Task statement:
Return precisely the opening lines of the listing below, ending with the line that contains "The starting binder".

Study material:
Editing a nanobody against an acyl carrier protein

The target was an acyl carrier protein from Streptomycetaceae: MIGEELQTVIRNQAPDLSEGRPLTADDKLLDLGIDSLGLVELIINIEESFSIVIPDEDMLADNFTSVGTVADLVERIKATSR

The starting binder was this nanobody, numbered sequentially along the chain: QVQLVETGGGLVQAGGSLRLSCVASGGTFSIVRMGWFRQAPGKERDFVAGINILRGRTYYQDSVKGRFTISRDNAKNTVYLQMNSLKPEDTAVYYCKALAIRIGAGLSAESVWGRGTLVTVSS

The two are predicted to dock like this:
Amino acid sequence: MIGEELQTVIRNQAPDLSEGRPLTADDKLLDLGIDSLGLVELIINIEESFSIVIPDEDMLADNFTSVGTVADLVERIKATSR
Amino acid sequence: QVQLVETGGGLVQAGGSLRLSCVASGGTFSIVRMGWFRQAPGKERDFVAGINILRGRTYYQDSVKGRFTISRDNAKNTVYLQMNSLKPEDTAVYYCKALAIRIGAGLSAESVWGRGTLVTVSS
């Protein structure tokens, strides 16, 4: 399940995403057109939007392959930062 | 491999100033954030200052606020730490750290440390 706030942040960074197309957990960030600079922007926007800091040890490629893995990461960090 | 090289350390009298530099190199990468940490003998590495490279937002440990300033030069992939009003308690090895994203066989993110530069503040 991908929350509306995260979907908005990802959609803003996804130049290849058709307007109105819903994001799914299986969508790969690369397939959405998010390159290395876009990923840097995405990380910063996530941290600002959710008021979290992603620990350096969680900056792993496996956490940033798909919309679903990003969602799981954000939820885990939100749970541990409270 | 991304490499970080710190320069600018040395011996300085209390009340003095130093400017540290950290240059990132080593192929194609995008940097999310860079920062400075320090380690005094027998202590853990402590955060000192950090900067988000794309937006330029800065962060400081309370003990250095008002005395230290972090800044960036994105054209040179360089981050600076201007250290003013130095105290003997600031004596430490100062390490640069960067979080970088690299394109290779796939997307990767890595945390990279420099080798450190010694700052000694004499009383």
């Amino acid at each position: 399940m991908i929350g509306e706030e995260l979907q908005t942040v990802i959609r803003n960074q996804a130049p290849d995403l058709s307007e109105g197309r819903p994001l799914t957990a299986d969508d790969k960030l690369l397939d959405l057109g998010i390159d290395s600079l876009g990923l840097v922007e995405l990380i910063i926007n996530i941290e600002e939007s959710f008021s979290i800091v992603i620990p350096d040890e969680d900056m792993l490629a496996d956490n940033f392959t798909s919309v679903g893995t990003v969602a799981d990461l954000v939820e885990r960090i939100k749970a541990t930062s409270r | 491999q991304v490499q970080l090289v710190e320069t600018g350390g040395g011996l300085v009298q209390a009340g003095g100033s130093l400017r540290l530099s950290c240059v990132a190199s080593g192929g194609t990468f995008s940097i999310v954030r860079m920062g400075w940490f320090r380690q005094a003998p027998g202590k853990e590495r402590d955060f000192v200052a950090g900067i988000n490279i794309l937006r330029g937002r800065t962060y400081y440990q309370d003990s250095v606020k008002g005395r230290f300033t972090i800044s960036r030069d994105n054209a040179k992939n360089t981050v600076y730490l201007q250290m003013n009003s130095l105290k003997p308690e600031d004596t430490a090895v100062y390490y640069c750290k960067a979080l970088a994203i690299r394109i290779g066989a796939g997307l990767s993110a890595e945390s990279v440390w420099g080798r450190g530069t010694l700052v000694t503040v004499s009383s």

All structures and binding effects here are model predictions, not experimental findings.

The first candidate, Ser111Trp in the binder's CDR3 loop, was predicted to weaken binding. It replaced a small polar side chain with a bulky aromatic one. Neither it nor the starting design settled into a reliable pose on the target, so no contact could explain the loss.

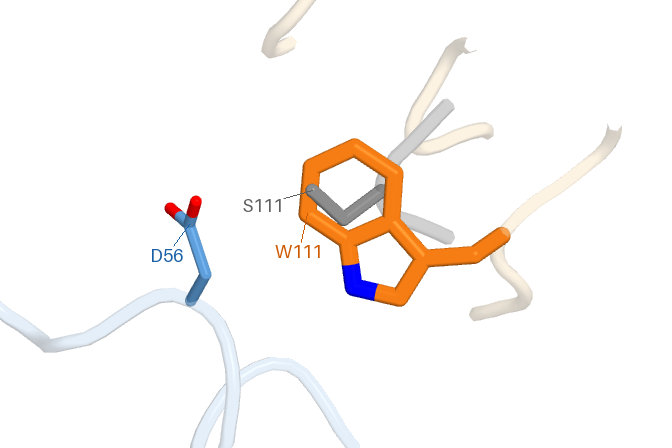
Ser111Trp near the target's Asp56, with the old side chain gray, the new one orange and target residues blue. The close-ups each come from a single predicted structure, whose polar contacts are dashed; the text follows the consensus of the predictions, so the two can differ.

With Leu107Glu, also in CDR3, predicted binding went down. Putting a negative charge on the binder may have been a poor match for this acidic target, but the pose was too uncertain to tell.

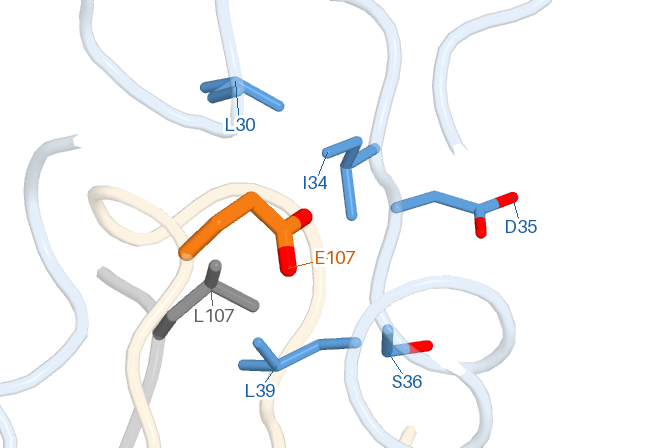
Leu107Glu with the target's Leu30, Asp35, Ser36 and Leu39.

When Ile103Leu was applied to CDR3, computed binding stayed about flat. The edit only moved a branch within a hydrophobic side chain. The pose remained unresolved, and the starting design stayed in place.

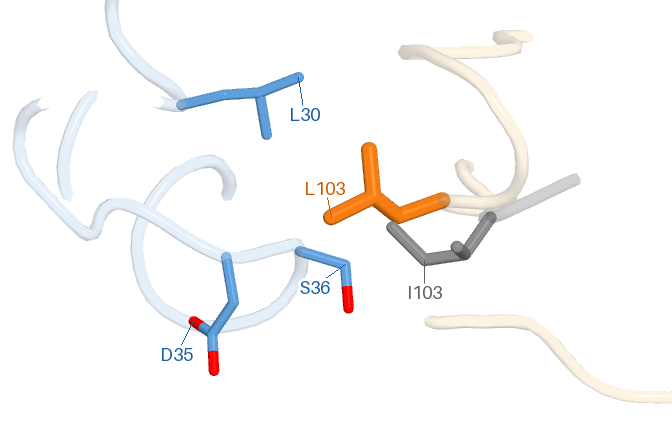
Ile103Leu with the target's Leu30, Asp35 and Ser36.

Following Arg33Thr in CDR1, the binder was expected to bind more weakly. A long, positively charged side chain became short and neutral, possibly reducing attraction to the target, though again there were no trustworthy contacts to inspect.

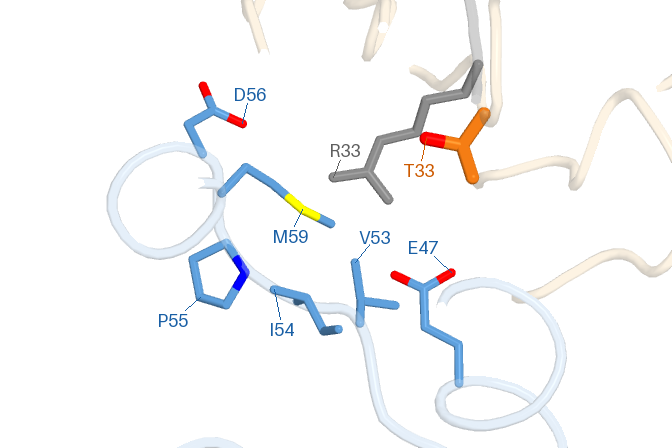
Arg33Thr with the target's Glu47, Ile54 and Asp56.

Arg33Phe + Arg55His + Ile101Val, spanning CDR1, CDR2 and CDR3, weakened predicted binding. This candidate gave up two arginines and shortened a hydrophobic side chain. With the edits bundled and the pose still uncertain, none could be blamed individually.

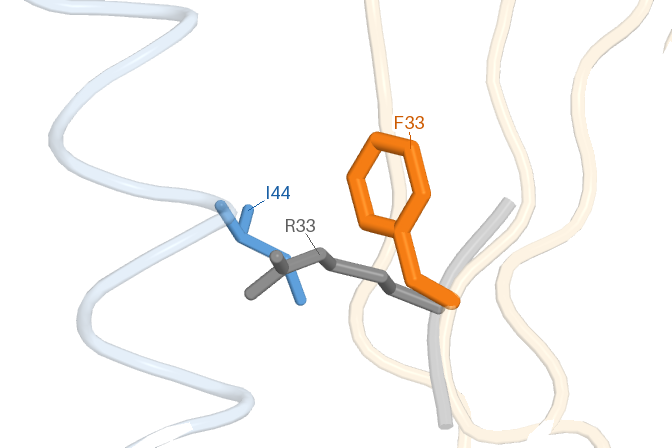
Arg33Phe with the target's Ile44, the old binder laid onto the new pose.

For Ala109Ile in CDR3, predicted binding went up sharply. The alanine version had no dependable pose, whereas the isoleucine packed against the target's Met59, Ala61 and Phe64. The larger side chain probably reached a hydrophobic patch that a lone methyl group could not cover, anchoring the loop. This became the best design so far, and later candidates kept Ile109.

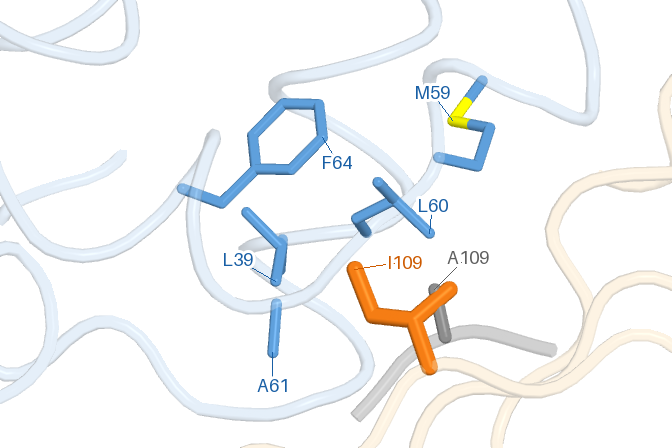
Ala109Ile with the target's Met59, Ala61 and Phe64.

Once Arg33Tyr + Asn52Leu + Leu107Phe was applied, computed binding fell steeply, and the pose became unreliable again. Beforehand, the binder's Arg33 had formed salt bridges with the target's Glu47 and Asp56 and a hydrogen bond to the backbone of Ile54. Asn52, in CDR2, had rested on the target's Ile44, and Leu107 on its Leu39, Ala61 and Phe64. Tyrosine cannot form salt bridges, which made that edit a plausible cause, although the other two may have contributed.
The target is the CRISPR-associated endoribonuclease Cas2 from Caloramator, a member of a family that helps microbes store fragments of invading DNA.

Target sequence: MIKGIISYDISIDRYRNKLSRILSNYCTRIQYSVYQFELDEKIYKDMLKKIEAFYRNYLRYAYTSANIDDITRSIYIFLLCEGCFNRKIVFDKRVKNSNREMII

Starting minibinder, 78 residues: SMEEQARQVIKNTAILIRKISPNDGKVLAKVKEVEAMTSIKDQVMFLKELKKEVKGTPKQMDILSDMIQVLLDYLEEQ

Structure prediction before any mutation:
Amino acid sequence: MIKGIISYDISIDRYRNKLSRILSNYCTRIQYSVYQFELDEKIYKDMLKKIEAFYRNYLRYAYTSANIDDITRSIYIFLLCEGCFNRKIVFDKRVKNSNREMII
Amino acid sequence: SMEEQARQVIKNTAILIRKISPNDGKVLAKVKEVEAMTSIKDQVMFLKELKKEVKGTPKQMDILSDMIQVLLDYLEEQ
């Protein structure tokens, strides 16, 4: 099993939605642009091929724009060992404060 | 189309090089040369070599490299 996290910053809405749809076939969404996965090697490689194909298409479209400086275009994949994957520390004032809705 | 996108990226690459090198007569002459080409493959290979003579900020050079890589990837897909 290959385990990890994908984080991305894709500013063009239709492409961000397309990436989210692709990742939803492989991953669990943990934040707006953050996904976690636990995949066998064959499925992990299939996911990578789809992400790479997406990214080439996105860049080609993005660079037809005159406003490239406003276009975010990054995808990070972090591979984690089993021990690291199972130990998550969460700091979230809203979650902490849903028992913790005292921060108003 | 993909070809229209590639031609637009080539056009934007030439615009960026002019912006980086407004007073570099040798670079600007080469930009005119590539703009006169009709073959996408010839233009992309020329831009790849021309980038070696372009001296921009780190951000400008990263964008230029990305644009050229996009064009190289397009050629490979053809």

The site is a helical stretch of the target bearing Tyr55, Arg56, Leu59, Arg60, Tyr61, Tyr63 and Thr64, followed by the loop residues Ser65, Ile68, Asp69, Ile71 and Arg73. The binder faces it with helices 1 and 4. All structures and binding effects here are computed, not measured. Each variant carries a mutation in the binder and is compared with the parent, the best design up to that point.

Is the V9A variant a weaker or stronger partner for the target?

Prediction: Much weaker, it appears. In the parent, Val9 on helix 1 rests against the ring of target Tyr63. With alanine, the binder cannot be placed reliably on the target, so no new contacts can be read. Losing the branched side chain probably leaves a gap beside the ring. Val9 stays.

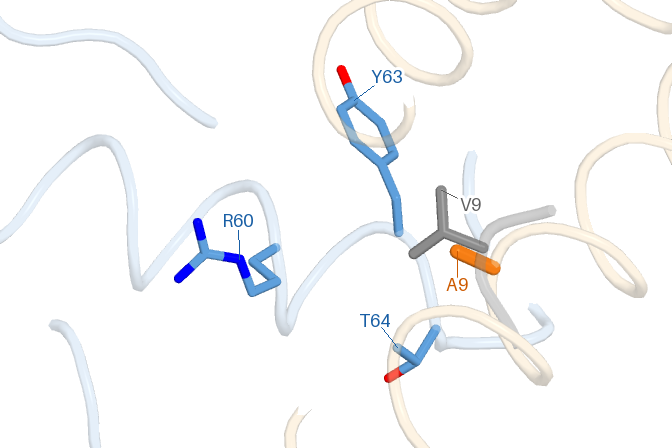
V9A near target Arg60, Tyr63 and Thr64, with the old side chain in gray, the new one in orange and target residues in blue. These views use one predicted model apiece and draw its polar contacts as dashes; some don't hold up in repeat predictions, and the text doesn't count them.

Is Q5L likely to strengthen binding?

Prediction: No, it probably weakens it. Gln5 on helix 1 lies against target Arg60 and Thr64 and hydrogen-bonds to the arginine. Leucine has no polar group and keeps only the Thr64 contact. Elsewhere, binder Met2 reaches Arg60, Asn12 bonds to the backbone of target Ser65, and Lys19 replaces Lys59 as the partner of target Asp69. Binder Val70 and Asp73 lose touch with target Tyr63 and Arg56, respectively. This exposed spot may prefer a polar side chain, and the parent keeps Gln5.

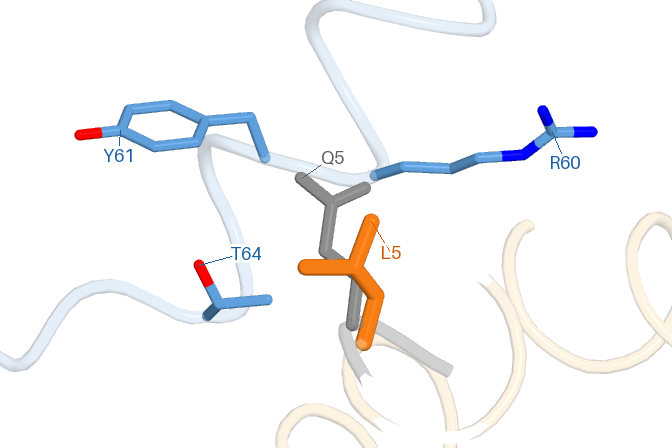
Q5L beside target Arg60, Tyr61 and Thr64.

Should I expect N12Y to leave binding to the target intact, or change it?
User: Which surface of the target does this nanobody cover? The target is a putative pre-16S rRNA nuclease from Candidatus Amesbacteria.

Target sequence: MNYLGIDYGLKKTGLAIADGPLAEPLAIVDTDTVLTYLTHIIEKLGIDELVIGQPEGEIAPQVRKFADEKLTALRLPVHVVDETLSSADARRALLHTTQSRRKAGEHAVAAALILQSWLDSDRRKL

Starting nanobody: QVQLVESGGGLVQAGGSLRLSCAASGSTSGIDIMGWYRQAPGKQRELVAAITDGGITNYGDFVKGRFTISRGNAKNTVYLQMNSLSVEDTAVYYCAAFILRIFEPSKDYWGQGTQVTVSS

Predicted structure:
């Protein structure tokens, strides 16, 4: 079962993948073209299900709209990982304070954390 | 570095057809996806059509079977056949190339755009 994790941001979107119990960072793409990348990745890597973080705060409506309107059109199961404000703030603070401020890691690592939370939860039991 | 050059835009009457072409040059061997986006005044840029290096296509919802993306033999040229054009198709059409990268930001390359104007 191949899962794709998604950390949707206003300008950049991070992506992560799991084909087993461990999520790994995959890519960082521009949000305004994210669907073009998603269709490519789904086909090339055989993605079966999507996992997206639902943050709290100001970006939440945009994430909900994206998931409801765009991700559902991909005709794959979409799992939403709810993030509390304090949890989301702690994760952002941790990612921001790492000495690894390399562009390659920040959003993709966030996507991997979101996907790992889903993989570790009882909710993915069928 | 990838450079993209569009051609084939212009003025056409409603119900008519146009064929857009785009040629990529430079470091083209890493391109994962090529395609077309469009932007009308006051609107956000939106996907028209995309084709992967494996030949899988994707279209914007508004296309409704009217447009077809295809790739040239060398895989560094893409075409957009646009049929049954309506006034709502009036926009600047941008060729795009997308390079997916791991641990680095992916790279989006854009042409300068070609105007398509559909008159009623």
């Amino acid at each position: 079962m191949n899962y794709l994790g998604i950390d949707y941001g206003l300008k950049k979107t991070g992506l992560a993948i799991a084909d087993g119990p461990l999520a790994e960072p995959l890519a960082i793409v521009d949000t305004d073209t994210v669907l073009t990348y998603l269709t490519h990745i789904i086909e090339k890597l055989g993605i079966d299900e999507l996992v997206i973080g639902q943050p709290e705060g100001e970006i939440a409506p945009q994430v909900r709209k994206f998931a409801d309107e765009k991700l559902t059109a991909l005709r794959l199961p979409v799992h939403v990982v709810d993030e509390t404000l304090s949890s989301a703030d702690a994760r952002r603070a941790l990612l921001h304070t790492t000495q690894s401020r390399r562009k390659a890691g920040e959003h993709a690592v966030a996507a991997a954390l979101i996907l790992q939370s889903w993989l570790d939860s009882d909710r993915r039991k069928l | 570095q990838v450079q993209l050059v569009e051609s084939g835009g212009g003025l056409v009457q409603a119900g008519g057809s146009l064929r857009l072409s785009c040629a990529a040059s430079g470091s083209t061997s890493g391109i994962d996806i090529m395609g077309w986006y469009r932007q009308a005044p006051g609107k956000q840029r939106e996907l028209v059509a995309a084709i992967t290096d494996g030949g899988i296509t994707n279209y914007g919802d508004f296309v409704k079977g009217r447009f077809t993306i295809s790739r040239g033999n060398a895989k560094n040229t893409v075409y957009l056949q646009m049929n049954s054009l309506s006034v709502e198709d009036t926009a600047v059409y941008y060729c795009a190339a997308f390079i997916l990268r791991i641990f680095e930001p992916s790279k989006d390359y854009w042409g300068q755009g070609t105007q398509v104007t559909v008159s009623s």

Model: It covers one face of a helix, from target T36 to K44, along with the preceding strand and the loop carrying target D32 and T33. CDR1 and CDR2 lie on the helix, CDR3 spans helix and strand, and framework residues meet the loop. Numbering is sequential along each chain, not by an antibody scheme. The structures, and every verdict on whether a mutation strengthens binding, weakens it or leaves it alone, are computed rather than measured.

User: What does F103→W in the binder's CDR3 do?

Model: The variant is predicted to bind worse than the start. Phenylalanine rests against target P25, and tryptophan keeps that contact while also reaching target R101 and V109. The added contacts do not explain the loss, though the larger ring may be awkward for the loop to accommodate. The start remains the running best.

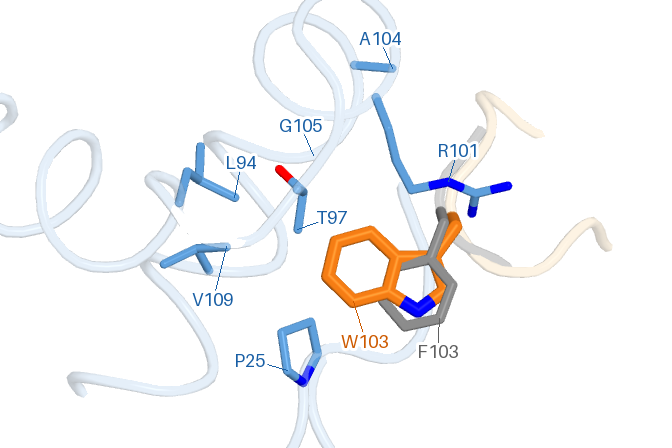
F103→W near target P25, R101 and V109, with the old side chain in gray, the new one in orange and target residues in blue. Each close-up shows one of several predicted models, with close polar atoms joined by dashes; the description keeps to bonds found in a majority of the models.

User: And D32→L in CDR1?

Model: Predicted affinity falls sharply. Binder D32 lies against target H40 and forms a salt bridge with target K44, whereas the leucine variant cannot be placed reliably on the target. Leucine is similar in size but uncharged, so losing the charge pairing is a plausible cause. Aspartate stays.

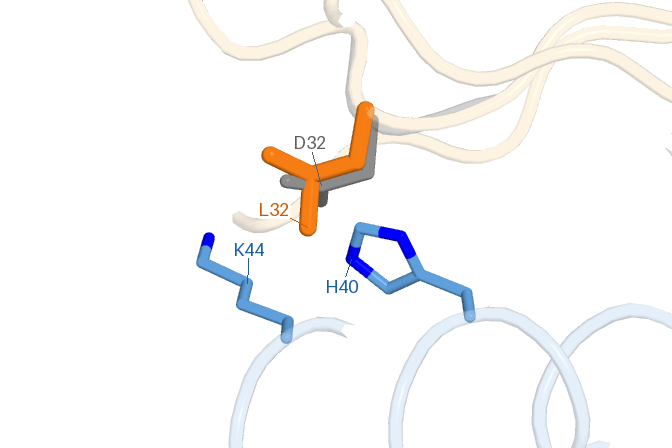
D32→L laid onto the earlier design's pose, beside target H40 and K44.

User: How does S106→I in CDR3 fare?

Solution to this task:
Editing a nanobody against an acyl carrier protein

The target was an acyl carrier protein from Streptomycetaceae: MIGEELQTVIRNQAPDLSEGRPLTADDKLLDLGIDSLGLVELIINIEESFSIVIPDEDMLADNFTSVGTVADLVERIKATSR

The starting binder was this nanobody, numbered sequentially along the chain: QVQLVETGGGLVQAGGSLRLSCVASGGTFSIVRMGWFRQAPGKERDFVAGINILRGRTYYQDSVKGRFTISRDNAKNTVYLQMNSLKPEDTAVYYCKALAIRIGAGLSAESVWGRGTLVTVSS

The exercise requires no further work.